О каком же танке идет речь в телеграмме? Работы по танку, копии «Рено», шли полным ходом, и телеграмма явно не об этом. Да крошку «Рено», даже при самой бурной фантазии, нельзя было назвать средним танком.
Тогда над какой же боевой машиной работали сормовские конструкторы?
Архивные документы не могут раскрыть полной картины работ, но кое-что они проясняют.
Датой рождения первого советского среднего танка считают обычно 1930 год, когда появились первые предшественники «тридцатьчетверки». А не началось ли это десятилетием раньше?
Работы по созданию указанного в телеграмме среднего танка вели два французских инженера, ранее служившие на одном из заводов «Рено», Эдмон Розье и Дэм. Это были опытные конструкторы. Их пригласил в Россию заведующий техническим отделом треста ГОМЗа А. С. Чернов, в прошлом политический эмигрант, проживший несколько лет во Франции. Он знал инженеров по совместной работе.
Эдмон Розье был коммунистом и сразу же принял предложение. Дэм тоже долго не колебался.

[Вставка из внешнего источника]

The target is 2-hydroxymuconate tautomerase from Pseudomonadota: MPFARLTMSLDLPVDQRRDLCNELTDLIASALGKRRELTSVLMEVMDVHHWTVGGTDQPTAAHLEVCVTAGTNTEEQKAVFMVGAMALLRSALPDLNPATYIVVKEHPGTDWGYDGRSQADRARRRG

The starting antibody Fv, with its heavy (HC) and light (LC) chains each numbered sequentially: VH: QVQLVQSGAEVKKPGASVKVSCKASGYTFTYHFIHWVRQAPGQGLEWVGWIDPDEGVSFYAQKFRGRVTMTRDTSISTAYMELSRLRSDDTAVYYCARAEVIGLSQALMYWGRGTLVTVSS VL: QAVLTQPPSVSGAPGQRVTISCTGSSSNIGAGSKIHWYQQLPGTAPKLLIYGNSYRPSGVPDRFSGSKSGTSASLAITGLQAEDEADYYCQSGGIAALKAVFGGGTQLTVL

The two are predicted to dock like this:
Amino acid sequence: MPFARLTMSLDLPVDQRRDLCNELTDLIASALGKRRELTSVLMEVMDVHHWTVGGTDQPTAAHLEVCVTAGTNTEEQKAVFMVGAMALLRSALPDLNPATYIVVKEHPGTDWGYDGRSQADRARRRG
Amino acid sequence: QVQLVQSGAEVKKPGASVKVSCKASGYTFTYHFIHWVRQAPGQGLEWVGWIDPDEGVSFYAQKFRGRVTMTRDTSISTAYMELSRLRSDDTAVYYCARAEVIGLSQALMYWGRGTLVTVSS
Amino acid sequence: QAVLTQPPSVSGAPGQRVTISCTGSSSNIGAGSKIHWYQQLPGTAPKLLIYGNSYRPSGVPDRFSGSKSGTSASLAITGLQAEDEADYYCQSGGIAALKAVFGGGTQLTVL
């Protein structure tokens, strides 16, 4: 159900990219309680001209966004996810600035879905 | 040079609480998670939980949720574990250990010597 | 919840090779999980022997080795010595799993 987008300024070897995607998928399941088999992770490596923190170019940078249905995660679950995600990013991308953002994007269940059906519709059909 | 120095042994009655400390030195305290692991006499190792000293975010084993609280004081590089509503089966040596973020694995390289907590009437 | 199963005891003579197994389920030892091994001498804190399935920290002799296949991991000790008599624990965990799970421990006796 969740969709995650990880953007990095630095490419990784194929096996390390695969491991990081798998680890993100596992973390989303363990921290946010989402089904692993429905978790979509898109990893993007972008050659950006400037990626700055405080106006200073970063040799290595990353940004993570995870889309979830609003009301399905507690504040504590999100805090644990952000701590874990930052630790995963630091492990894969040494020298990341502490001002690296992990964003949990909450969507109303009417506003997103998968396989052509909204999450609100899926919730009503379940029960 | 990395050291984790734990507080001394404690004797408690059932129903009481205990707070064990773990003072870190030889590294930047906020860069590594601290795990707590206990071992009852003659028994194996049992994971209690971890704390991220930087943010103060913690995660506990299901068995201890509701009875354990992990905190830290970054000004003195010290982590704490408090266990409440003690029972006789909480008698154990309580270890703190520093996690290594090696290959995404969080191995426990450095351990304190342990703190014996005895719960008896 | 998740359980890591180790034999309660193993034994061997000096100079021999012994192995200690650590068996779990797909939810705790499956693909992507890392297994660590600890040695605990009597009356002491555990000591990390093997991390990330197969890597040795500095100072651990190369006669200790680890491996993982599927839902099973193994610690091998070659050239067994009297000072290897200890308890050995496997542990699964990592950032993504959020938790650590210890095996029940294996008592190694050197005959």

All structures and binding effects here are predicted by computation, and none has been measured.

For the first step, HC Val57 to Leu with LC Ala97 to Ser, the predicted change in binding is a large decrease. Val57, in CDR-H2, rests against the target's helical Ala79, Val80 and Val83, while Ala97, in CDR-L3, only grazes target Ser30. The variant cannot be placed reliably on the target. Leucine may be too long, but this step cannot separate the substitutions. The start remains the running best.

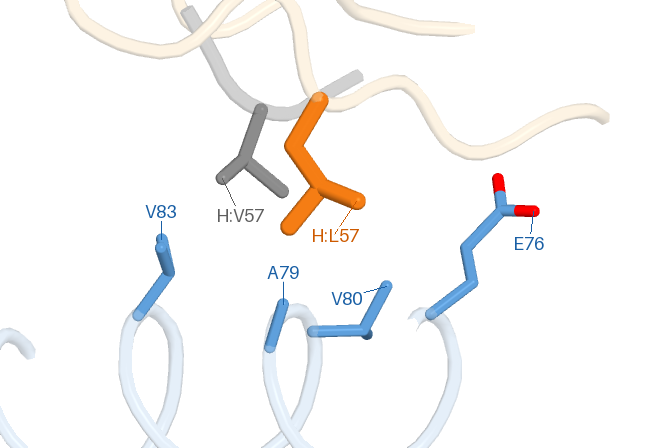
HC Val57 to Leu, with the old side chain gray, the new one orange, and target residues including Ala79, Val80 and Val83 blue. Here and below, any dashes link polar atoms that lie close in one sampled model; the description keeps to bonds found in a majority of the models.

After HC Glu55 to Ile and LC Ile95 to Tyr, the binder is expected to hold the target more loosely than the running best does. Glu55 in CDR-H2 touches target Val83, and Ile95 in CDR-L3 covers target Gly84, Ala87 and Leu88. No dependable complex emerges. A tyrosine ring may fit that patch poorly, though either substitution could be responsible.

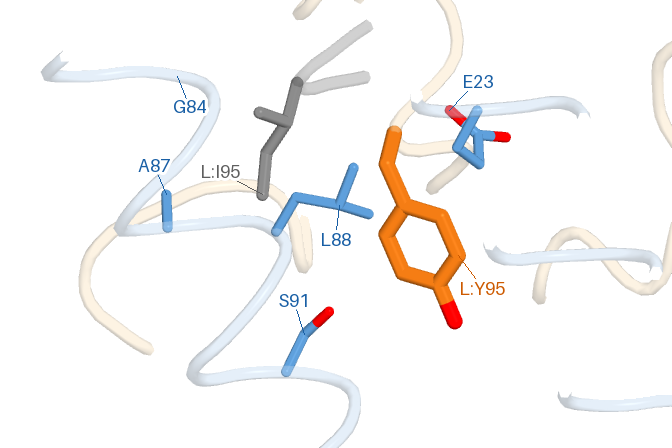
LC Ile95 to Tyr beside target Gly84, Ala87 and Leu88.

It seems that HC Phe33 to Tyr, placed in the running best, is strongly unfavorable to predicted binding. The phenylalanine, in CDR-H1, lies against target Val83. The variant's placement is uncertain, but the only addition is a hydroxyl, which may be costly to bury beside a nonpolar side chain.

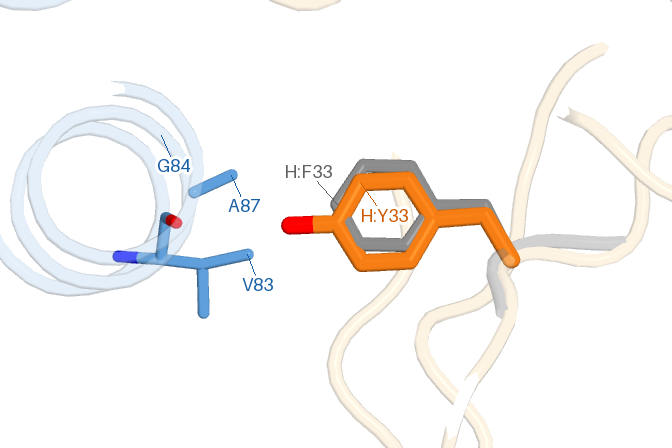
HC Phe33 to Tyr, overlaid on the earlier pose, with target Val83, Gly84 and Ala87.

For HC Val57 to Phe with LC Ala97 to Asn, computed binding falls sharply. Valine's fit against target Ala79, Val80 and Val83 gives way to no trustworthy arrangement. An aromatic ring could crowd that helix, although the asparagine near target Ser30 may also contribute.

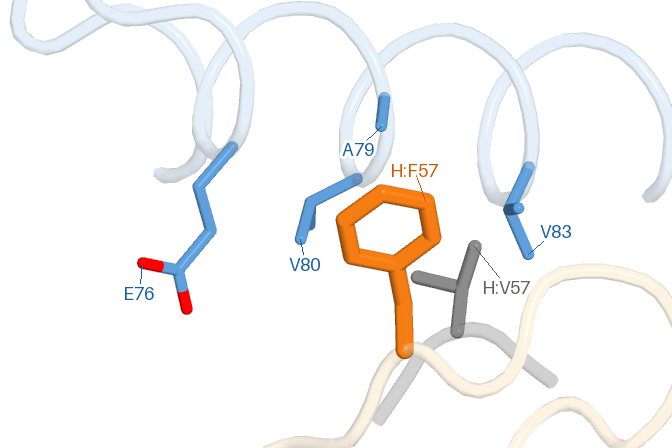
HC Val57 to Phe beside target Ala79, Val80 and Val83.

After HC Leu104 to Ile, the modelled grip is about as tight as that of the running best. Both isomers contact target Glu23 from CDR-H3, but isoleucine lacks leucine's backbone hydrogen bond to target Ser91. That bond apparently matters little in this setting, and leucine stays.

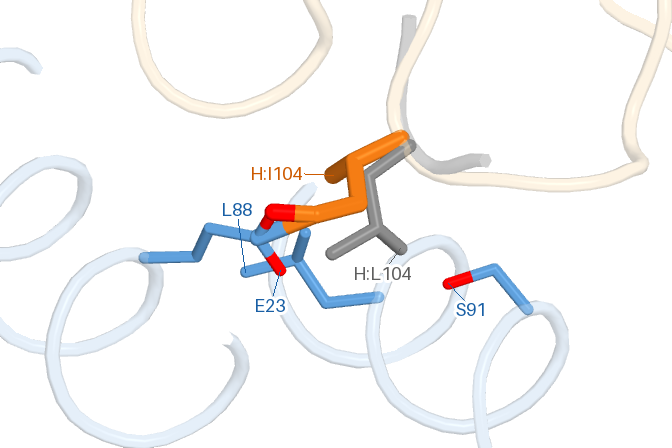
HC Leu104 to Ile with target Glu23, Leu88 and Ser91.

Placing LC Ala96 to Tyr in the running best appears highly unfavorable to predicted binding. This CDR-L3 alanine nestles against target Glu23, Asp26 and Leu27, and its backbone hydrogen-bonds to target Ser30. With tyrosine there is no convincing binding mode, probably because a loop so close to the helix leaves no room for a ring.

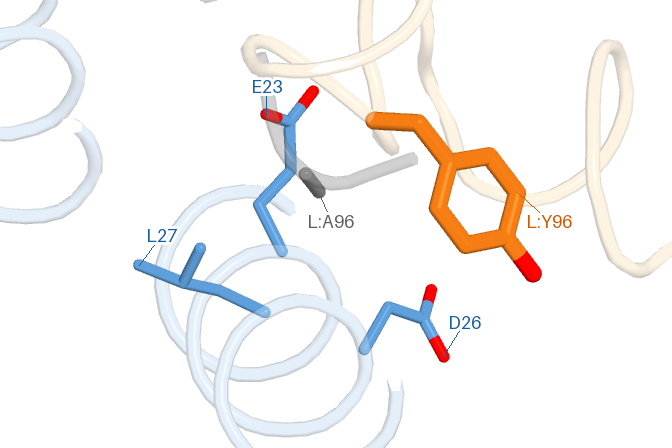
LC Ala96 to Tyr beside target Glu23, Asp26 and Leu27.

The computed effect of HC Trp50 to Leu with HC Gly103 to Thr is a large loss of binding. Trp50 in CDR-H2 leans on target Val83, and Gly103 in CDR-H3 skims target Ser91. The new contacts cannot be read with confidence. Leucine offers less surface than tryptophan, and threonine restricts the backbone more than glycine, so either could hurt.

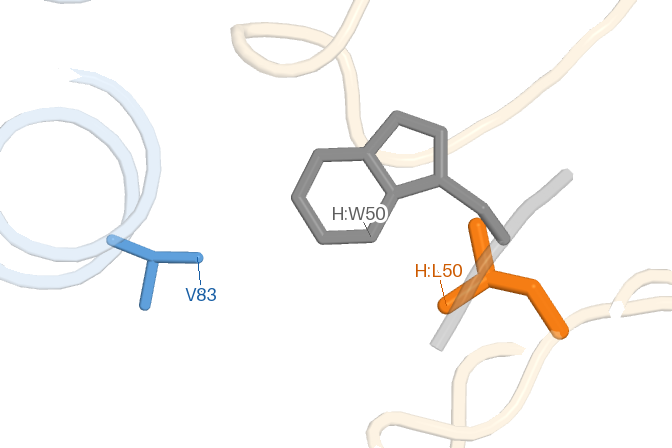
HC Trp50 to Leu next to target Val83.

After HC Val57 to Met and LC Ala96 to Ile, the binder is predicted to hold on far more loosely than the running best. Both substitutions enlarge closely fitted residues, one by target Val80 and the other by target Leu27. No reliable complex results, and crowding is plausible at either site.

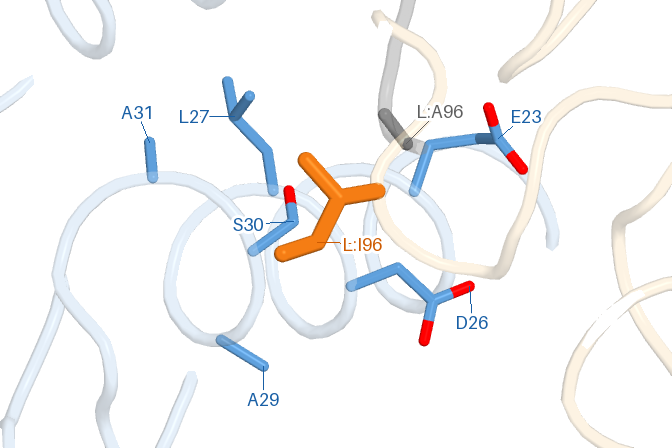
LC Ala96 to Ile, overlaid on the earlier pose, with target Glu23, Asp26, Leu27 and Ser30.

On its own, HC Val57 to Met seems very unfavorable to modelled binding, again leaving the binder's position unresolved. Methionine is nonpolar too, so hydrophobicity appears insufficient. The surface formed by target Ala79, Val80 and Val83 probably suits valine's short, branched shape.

О том, что из себя представлял средний танк сормовского завода, можно судить по сохранившемуся протоколу совещания в Совете военной промышленности. Оно состоялось 7 сентября 1920 года. К этому времени было известно, что сормовичи справились с заданием по выпуску первого легкого танка. Испытания ходовой части и оружия прошли успешно. Первый советский танк существовал.
Это радовало, поэтому, видимо, замечания по среднему танку не были категоричными и скорее воспринимались как предложения или пожелания. Представители различных родов войск хотели видеть танк своим помощником в бою.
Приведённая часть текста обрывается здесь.